An ultrasound shows no Deep Vein Thrombosis. They tell you that’s a good thing, but it also means they don’t know where the clot came from. The lower part of your stomach is one massive green bruise from all the injections. You need to take several breaks when you walk up even a single flight of stairs. You go grocery shopping with your father because you can’t push the cart by yourself. You give up one volunteer role at your church and postpone another. When you eventually return, you can only do half of a job that was never all that physically demanding. Everyone tells you they’re just glad to see you’re getting better, but you still feel like garbage.
Every morning you wake up in pain. Your back is a tight knot that won’t release until you take a deep enough breath to cause your entire torso to spasm. It hurts like hell, but you do it anyway. You’re growing accustomed to things that hurt like hell.
Three weeks later you sneeze. Your whole body jerks forward and you cry out in pain, nearly falling off the sofa in the process. You realize your mother barely notices when you swear anymore.

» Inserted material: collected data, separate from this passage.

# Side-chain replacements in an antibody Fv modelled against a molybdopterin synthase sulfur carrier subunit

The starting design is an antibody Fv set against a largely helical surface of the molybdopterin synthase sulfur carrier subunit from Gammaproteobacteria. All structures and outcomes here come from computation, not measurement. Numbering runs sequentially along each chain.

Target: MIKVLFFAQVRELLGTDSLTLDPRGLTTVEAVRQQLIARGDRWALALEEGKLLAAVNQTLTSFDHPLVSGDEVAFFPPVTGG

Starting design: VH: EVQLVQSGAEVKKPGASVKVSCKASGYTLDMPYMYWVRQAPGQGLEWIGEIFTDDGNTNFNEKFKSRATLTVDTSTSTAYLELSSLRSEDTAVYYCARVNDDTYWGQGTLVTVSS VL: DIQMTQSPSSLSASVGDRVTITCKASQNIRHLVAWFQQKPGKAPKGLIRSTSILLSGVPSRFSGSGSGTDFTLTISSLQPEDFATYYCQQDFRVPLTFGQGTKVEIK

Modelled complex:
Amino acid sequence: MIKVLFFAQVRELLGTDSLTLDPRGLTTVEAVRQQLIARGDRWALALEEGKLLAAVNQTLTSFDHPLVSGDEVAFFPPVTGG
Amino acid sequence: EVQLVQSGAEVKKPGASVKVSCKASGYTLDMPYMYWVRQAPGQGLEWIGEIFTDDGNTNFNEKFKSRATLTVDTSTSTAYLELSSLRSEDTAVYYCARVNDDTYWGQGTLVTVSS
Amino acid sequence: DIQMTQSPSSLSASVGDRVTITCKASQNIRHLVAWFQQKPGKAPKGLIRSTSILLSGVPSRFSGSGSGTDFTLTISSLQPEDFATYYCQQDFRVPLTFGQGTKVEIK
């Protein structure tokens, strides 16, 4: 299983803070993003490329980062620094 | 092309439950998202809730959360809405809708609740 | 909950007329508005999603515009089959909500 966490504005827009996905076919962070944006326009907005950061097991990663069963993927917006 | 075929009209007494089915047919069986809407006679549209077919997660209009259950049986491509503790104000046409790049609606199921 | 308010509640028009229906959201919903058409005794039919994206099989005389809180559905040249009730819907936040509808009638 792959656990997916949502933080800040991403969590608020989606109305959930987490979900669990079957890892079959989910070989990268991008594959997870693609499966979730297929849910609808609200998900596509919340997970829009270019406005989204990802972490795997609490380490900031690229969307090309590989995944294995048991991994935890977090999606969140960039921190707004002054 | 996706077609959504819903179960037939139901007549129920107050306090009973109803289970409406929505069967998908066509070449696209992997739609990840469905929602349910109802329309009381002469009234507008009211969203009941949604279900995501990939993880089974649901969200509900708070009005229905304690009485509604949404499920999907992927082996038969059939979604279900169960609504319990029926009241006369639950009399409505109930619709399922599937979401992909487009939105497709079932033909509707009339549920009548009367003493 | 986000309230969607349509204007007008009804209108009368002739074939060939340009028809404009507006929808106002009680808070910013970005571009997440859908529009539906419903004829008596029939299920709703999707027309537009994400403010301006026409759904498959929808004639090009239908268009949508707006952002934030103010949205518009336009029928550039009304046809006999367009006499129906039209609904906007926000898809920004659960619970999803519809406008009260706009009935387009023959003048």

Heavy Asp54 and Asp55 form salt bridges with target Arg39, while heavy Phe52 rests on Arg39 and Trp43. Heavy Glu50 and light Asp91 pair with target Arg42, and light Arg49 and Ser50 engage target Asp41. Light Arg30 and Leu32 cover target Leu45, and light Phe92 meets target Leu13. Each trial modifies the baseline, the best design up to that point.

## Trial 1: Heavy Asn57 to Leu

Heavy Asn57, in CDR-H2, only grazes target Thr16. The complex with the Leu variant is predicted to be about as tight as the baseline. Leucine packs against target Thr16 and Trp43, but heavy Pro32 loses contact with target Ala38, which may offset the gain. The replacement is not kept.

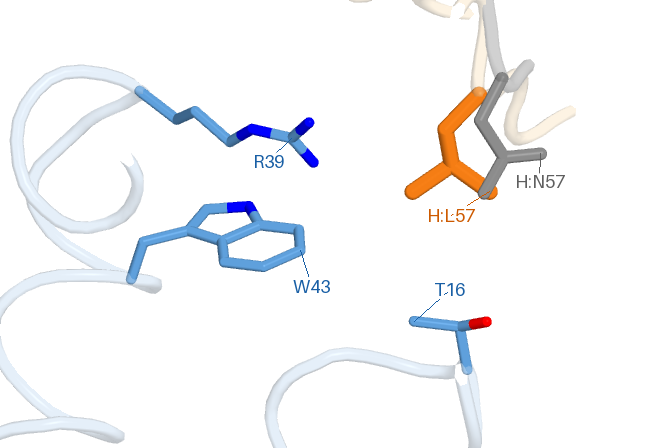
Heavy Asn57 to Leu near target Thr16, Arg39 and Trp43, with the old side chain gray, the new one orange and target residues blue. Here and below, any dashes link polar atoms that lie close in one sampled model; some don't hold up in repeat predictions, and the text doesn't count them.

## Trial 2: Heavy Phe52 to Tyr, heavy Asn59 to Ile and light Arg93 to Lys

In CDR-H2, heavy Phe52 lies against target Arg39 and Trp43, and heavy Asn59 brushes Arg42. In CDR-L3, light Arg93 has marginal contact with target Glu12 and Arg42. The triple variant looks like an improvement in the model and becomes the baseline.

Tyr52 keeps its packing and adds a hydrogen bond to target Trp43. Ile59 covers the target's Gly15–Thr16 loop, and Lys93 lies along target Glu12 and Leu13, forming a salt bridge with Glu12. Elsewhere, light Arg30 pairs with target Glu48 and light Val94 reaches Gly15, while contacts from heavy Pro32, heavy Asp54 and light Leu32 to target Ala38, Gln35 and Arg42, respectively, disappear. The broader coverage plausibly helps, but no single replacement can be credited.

Your first real victory is being able to roll onto your side for a few minutes before the pain pushes you onto your back. After a few more weeks you can stay there. After about two months you can sneeze without swearing. Your regular blood tests have gone from every other day to every other week. You borrow your mother’s spare cane because you get winded if you walk more than a dozen metres, and it helps to have a third leg to lean on.

You’re on a first name basis with several phlebotomists. The bruises from each round of blood tests barely have time to fade before you get fresh ones. You have track marks.
Two months later you go out of town to visit a friend. You walk a few blocks to get coffee and the cold, rainy weather pushes you into a bus shelter while your chest decides whether to kill you or not. Back at her apartment, you take another break in your friend’s foyer, leaning against the wall. Her boyfriend asks if you’re okay, and she reminds him about that embolism thing.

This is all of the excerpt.